归海烈看了一眼旁坐,拱手道:“殿下,末将有罪,请殿下责罚!”
祁挑了挑眉:“归海将军何罪之有?”
“殿下,末将教女无方,致使兰儿做出那等事情,末将愧疚不已,请殿下责罚!”说着,归海烈又跪了下来。
祁眸里掠过一抹异样,淡淡一笑:“想必将军,到冷宫去了吧?”
归海烈一凛,点了点头:“是的,末将到冷宫里看了一眼,兰儿她自小便缺乏管教,性格嚣张拓拨,无人能治,末将为此没少责罚过她,现在竟然做出此等丑事,末将只觉对不起大周王朝!但请殿下念在兰儿年轻,未熟世事,末将愿代兰儿接受责罚!望殿下明鉴!”
祁轻轻一笑,这个归海烈,到底是袒护女儿,归海苜兰被打入冷宫,他愿代为受之,呵,这不是荒天下之大谬吗:“归海将军言重了,归海将军乃是国之栋梁,再加之此事不是归海将军所犯,又岂可有父亲代女受责的之举。
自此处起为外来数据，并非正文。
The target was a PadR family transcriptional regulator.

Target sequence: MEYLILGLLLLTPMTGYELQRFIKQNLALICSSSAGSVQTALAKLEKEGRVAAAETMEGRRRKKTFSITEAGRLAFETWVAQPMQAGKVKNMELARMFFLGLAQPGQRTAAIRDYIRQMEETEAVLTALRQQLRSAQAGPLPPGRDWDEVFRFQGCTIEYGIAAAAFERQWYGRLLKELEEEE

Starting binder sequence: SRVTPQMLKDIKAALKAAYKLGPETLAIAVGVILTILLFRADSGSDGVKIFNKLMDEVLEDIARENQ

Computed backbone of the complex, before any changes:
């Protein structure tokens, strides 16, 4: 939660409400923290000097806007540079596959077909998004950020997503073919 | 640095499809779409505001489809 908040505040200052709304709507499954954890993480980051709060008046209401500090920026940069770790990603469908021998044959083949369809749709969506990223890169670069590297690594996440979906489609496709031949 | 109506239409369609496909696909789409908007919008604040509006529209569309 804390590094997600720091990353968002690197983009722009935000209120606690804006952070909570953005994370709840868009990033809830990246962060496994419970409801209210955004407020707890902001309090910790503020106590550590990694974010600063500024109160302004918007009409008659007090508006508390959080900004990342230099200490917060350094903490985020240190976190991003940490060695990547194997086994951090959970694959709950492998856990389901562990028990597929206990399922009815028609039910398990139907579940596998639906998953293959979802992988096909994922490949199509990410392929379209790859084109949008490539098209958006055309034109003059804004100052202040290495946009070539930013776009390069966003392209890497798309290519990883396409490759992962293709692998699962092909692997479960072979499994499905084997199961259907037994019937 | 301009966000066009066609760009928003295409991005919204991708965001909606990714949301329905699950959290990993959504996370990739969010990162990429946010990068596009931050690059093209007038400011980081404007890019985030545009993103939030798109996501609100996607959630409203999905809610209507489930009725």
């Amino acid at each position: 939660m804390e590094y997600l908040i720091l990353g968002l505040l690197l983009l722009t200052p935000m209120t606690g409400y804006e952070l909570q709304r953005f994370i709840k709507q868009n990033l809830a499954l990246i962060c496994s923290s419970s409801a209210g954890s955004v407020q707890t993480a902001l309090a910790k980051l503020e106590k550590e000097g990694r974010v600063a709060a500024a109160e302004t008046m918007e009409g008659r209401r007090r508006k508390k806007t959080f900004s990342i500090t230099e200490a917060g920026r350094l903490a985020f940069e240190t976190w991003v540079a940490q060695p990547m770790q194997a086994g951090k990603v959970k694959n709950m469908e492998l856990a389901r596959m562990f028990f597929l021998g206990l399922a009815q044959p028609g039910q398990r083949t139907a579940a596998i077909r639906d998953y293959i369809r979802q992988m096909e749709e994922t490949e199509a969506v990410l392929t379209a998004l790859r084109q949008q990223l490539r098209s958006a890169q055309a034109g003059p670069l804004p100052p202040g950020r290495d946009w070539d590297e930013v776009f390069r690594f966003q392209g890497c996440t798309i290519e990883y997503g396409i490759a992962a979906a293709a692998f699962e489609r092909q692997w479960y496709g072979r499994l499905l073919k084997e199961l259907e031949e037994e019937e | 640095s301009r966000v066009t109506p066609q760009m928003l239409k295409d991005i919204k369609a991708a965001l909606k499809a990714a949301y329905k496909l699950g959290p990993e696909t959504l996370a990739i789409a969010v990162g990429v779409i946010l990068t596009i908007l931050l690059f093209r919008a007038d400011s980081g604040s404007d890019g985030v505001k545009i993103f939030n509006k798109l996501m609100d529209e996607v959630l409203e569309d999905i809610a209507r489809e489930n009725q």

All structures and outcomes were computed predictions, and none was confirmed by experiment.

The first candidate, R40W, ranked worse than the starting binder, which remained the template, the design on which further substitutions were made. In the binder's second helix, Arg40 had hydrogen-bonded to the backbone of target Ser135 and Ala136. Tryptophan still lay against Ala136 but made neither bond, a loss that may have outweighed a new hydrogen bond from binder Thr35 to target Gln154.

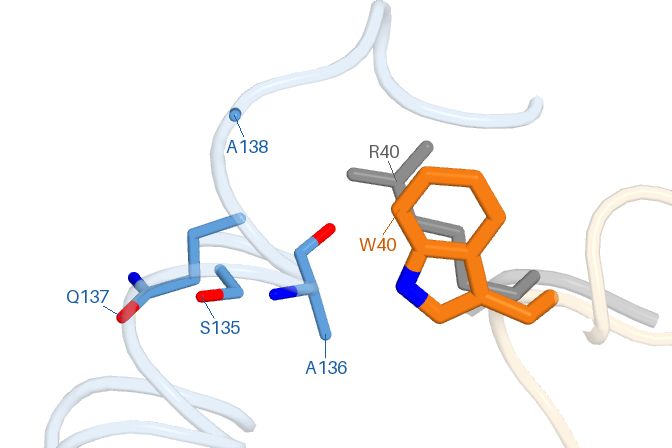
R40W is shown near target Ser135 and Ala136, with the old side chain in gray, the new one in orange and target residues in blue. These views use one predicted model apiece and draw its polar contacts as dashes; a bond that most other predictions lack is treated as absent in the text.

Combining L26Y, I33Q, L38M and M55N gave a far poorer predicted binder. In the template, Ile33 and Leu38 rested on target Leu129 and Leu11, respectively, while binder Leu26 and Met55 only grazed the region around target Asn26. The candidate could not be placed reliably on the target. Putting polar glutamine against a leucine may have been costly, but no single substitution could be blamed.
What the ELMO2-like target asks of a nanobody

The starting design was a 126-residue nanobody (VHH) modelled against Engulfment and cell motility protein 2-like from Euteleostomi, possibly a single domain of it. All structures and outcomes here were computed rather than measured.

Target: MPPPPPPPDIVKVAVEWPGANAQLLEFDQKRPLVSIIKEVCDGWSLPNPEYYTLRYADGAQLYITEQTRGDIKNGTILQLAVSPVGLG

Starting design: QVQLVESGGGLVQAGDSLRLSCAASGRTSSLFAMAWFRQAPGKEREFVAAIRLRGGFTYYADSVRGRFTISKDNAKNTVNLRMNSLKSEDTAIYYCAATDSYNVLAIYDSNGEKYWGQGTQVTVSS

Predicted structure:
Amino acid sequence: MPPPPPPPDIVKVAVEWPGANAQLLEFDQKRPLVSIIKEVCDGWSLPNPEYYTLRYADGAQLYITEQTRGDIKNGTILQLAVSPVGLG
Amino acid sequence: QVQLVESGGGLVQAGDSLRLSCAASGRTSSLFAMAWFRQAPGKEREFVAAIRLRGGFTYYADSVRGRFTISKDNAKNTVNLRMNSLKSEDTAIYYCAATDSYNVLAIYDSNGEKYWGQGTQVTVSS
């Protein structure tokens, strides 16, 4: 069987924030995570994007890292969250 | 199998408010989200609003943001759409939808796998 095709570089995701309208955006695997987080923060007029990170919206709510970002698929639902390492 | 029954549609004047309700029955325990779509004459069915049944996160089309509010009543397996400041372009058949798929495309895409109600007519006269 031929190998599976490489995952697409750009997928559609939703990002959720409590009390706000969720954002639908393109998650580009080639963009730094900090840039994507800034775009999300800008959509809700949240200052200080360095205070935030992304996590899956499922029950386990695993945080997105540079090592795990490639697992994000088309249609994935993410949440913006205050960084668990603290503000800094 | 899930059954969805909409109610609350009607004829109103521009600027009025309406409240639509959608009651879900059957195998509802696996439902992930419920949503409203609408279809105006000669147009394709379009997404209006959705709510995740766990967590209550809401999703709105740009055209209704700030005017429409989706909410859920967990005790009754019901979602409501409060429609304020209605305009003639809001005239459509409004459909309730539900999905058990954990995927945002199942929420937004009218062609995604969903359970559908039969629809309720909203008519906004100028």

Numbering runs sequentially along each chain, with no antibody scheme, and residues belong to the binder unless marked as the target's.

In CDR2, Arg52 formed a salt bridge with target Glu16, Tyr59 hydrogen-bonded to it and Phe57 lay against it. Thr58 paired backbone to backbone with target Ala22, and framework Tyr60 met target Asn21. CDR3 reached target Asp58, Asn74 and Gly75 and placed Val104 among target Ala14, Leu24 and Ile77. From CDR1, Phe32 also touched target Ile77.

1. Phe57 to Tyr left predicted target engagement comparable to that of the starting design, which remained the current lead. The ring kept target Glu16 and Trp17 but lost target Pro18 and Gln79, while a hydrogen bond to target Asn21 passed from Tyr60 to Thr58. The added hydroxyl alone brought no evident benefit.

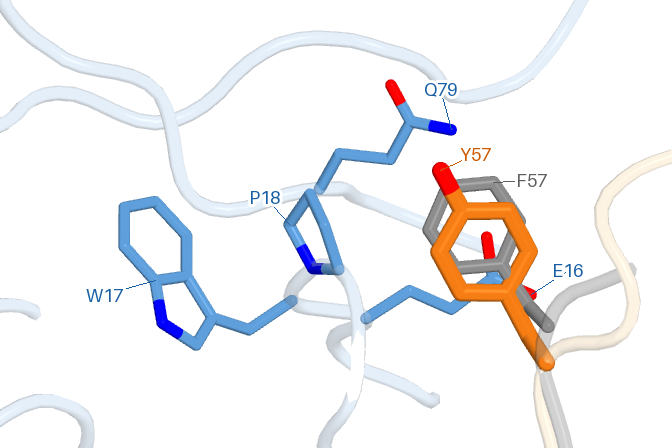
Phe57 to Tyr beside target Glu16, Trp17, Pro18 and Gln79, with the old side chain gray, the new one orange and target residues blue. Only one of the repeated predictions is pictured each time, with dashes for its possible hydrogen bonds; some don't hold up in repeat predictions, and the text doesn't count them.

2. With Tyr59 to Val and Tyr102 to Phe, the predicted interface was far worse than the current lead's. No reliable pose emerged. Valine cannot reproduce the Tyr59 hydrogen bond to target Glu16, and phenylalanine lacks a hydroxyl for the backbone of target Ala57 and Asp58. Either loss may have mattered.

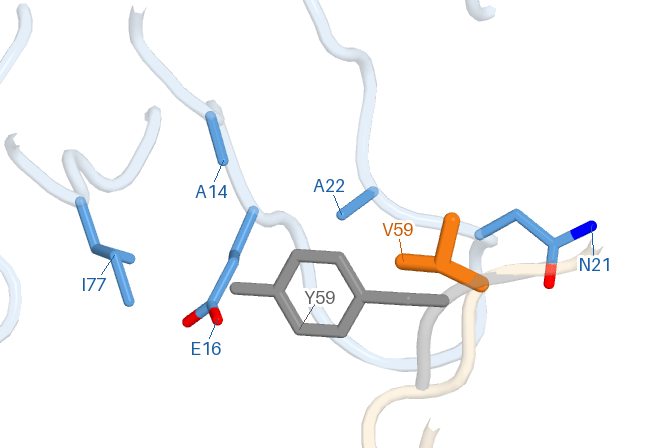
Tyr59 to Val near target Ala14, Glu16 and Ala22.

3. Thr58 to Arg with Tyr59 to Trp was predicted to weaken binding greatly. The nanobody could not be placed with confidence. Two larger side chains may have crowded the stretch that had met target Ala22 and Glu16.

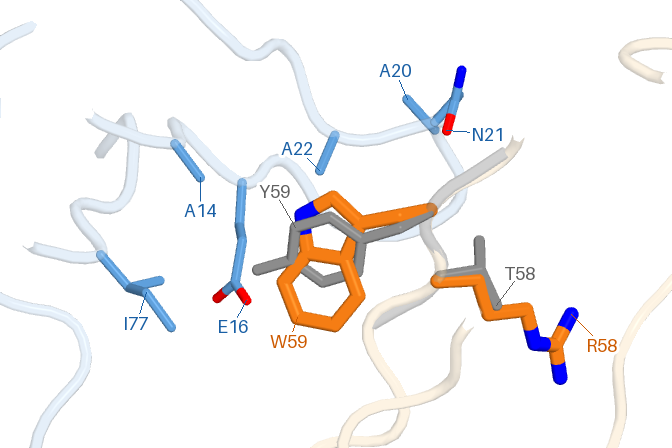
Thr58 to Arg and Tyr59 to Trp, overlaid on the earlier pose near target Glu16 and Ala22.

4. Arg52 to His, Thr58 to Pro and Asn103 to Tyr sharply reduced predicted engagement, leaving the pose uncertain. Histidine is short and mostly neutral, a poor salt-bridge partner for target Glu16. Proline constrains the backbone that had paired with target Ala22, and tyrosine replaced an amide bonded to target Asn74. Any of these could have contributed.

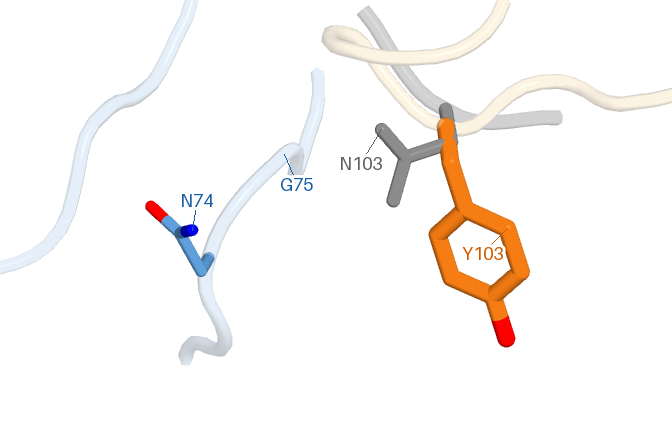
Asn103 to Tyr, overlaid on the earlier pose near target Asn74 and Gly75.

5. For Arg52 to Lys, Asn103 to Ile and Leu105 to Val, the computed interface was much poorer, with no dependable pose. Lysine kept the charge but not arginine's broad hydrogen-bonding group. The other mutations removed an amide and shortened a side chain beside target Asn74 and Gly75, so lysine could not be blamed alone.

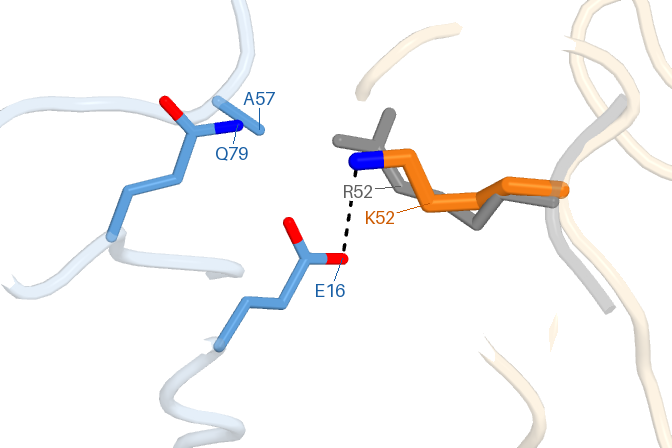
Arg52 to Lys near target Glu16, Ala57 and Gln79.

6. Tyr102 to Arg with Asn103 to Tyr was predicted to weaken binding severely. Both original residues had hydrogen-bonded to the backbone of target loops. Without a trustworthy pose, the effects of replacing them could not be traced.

归海将军还请起来,有事慢慢商议。”
见祁将自己的话反驳回去,归海烈微微一凛,抱拳道:“殿下,末将明白兰儿所犯下的是死罪,论罪当斩,但殿下没有将兰儿斩首,便证明殿下对兰儿还有一丝牵念之情,殿下,若是还牵念着兰儿,那何不给兰儿一个改过的机会?若殿下开恩,末将定当好好劝教她,以后断不会再犯了。望殿下开恩。”
祁挑了挑眉,端起茶盏轻轻抿了一口,这个归海烈,果然是快人快语。
见祁良久的不说话,归海烈急了:“殿下,兰儿她自小骄生惯养,冷宫之地阴森寒冷,兰儿是断断捱不住的,殿下,如果你气还未消的话,那便治末将的罪吧,还请殿下饶兰儿一命!”
祁放下茶盏,看向归海烈:“归海将军言重了,既然归海将军快人快语实话实说,本太子也明说了罢。归海苜兰此般罪行,不止一次了,归海将军素有铁面无私之称,归海苜兰所犯之罪,已然足够斩她两次,本太子乃念将军之情,只是将她贬到冷宫里去,现在她才进冷宫不到半月便放出来,敢问将军,本太子之威,何在?”